- _PROBLEM TO SOLVE_: From the line containing "A to Q at position 67, with" to the very last line of the data below, transcribe everything exactly and nothing more.

- _DATA FOR ANALYSIS_:
····················

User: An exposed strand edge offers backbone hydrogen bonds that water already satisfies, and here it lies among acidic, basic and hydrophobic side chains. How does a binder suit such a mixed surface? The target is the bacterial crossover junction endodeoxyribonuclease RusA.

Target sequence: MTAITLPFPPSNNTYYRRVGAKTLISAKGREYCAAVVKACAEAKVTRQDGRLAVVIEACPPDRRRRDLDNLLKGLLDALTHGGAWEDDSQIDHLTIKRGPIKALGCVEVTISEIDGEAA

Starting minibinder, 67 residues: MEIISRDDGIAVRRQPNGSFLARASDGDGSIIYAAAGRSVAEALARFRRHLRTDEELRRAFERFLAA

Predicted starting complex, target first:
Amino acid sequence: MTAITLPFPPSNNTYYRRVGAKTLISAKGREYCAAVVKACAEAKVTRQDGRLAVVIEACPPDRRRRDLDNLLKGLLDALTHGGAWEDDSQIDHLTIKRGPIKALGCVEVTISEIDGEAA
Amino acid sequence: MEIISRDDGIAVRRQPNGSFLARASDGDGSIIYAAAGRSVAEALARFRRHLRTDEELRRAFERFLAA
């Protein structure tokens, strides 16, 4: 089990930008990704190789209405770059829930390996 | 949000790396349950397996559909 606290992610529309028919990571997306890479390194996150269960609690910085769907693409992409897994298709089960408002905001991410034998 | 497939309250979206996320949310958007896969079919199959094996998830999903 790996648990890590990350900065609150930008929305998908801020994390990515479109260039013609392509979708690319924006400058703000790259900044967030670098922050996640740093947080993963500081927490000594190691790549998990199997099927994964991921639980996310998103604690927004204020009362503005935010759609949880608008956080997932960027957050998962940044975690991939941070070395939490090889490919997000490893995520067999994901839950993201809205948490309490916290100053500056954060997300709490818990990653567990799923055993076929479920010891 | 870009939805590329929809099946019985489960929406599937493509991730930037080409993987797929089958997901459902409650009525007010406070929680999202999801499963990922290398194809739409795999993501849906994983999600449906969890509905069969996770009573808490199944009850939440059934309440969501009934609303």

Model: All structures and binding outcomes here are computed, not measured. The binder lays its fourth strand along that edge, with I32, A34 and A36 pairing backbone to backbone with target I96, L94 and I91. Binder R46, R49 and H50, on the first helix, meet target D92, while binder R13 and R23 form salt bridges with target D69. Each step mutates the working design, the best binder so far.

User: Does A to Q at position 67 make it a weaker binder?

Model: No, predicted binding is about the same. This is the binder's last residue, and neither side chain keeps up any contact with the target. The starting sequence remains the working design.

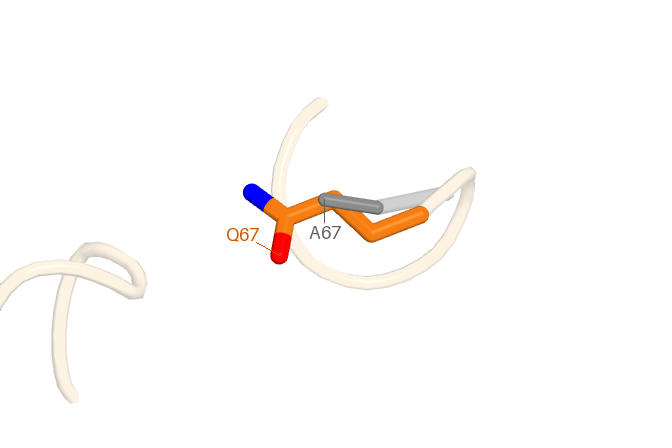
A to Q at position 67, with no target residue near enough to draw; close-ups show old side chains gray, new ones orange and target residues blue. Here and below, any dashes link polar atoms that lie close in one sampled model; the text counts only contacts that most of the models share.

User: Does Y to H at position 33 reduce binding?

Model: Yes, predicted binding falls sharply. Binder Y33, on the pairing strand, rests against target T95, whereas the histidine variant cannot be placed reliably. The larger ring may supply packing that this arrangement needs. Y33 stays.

····················

- _EXERCISE RESPONSE_:
A to Q at position 67, with no target residue near enough to draw; close-ups show old side chains gray, new ones orange and target residues blue. Here and below, any dashes link polar atoms that lie close in one sampled model; the text counts only contacts that most of the models share.

User: Does Y to H at position 33 reduce binding?

Model: Yes, predicted binding falls sharply. Binder Y33, on the pairing strand, rests against target T95, whereas the histidine variant cannot be placed reliably. The larger ring may supply packing that this arrangement needs. Y33 stays.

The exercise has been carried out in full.